I coughed and managed to spill water on my lap.
“The amount you’ll receive today is fifty thousand dollars. One hundred thousand more will be disbursed upon completion of the manuscript. You can’t touch the rest until,” he paused and glanced at his notes, “you’ll turn thirty in four years, right?”
“Yes, sir.” I swiped at my lap with the napkin.
“There is a condition of inheritance, Ronni, and Violet was adamant about it. Her will stipulates you must complete the book based on her life within one year of her passing. You are to share absolutely no information she furnished you with anyone during the process. If there’s an issue, you can tell me—only me. You cannot seek help to write it.”
He glanced up and saw my frown.
“But, Mr. Sobel, I’ve never tried to write a book. Violet believed I could, but...”

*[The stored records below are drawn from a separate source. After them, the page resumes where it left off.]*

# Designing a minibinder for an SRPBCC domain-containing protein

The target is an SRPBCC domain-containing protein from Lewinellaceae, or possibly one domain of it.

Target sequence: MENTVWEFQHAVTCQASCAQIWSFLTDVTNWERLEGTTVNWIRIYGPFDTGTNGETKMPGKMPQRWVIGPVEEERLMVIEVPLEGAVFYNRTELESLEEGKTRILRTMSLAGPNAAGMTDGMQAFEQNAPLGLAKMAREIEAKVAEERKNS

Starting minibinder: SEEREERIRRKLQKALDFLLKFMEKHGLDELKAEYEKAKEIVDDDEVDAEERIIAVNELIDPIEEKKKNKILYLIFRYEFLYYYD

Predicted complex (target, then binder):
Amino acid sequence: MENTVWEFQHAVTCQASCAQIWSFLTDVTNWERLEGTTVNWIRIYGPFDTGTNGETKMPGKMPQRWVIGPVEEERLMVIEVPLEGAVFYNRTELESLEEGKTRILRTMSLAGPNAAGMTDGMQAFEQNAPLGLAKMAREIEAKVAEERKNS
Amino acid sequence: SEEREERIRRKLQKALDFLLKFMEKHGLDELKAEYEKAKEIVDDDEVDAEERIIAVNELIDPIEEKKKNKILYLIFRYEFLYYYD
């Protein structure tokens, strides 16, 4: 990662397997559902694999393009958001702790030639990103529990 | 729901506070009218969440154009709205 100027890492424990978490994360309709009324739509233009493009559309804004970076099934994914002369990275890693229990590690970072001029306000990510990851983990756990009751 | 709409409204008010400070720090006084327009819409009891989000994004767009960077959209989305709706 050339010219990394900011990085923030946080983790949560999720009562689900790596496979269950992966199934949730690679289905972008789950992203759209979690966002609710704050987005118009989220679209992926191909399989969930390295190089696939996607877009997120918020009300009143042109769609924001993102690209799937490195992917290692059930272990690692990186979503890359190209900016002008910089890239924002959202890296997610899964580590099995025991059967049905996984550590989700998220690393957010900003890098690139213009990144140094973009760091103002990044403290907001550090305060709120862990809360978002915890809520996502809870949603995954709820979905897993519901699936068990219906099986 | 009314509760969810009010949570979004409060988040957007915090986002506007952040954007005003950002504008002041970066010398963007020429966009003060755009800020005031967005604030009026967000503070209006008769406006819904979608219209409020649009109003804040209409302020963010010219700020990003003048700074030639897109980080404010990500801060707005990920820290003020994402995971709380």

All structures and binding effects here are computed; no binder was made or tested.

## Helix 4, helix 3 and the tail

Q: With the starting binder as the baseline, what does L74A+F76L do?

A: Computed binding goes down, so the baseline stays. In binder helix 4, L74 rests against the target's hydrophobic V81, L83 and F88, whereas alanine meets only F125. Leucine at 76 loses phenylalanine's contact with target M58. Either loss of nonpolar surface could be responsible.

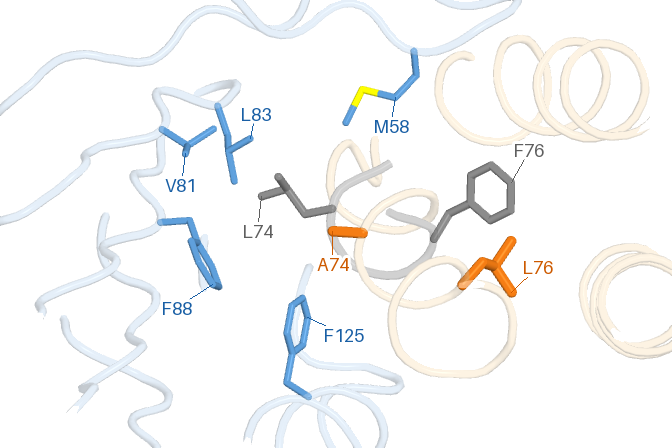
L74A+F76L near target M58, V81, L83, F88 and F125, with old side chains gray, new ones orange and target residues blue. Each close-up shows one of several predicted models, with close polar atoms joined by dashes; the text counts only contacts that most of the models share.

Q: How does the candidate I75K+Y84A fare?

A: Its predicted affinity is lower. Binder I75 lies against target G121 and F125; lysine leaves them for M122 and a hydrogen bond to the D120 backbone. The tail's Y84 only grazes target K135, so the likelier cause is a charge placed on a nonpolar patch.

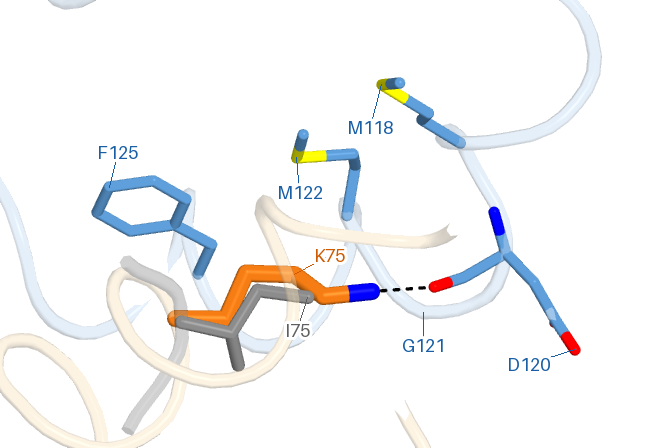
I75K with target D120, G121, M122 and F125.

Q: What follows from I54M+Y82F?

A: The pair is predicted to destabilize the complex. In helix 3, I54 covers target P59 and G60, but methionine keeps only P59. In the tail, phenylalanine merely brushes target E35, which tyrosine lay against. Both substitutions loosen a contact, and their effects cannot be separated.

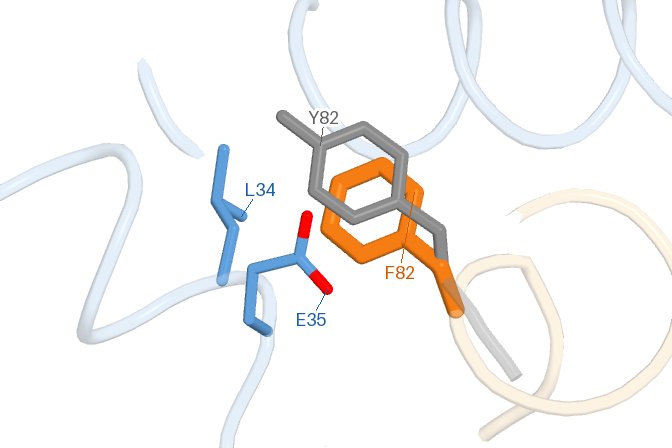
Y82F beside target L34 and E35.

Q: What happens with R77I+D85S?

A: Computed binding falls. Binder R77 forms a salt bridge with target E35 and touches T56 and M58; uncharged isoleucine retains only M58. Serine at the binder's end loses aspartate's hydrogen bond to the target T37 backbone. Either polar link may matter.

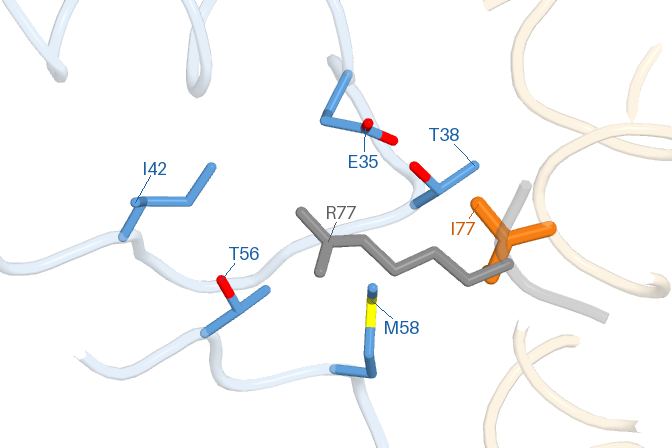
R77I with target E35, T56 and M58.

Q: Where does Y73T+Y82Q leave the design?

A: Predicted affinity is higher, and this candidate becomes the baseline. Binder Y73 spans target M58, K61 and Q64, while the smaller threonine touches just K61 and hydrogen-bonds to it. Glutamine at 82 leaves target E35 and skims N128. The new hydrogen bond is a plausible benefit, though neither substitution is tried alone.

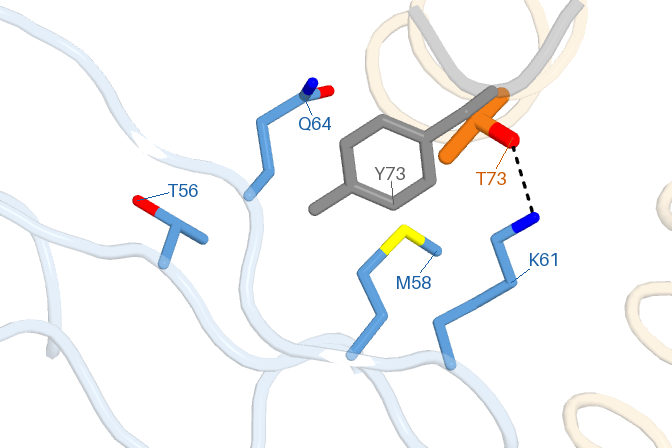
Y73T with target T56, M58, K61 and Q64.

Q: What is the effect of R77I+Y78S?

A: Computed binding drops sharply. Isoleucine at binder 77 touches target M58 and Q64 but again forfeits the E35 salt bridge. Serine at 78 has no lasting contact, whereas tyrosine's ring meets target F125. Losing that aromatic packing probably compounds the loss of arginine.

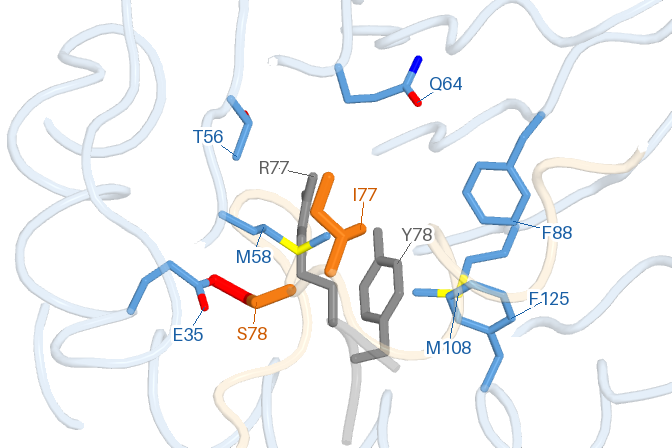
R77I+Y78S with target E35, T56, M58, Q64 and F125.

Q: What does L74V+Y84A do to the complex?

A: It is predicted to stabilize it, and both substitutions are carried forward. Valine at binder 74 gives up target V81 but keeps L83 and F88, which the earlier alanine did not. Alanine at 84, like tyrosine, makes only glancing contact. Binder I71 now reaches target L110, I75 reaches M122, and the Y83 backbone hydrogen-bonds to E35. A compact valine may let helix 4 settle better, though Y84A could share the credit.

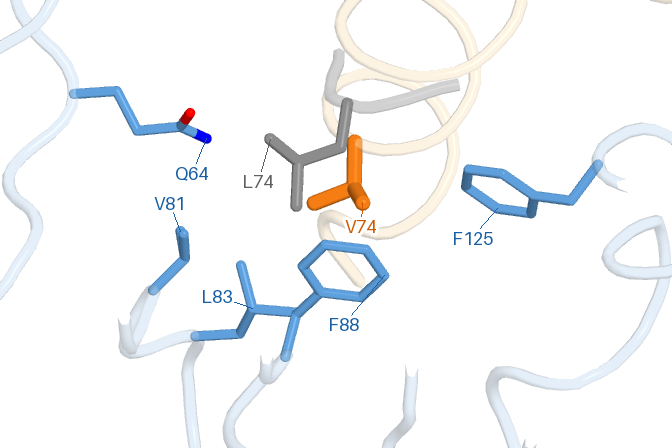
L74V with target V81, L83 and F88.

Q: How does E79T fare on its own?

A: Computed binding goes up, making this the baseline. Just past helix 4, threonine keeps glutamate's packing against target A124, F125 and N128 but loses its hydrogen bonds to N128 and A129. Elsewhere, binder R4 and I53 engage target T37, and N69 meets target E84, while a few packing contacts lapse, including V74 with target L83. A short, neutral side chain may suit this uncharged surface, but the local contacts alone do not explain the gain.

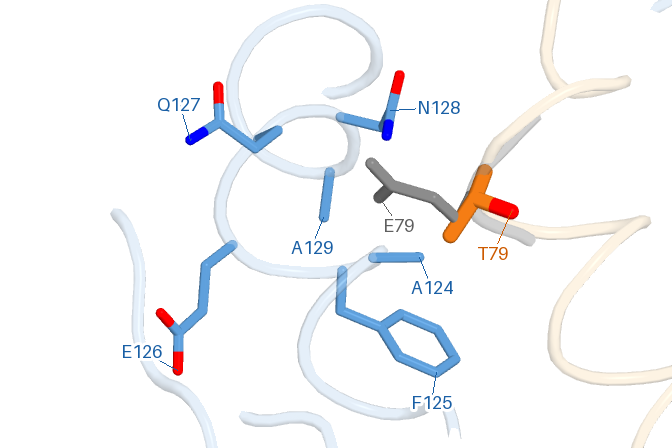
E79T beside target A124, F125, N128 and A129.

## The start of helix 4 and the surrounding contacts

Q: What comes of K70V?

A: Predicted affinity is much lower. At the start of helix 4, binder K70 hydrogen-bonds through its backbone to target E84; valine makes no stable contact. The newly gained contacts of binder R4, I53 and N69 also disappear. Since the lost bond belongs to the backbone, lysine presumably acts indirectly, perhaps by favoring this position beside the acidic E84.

He nodded and continued without expressing an opinion. “When your manuscript is finished, it’s to be submitted to my niece for consideration. There is no guarantee it will be published. Violet told you about this, right?”
“Yes,” I nodded, trying not to embarrass myself further. My brain was already shrieking How can you write an entire book? You don’t know the first thing about it! “But, Mr. Sobel, what if I don’t get it done in time?” I asked.
“She insisted the one-year timetable was vital for a number of reasons. If you don’t submit the completed manuscript within that period, your inheritance is limited to the amount we issue today.” He paused and smiled at me. “She really wanted you to realize your dream of becoming a writer, and she knew a thing or two about unfinished projects.”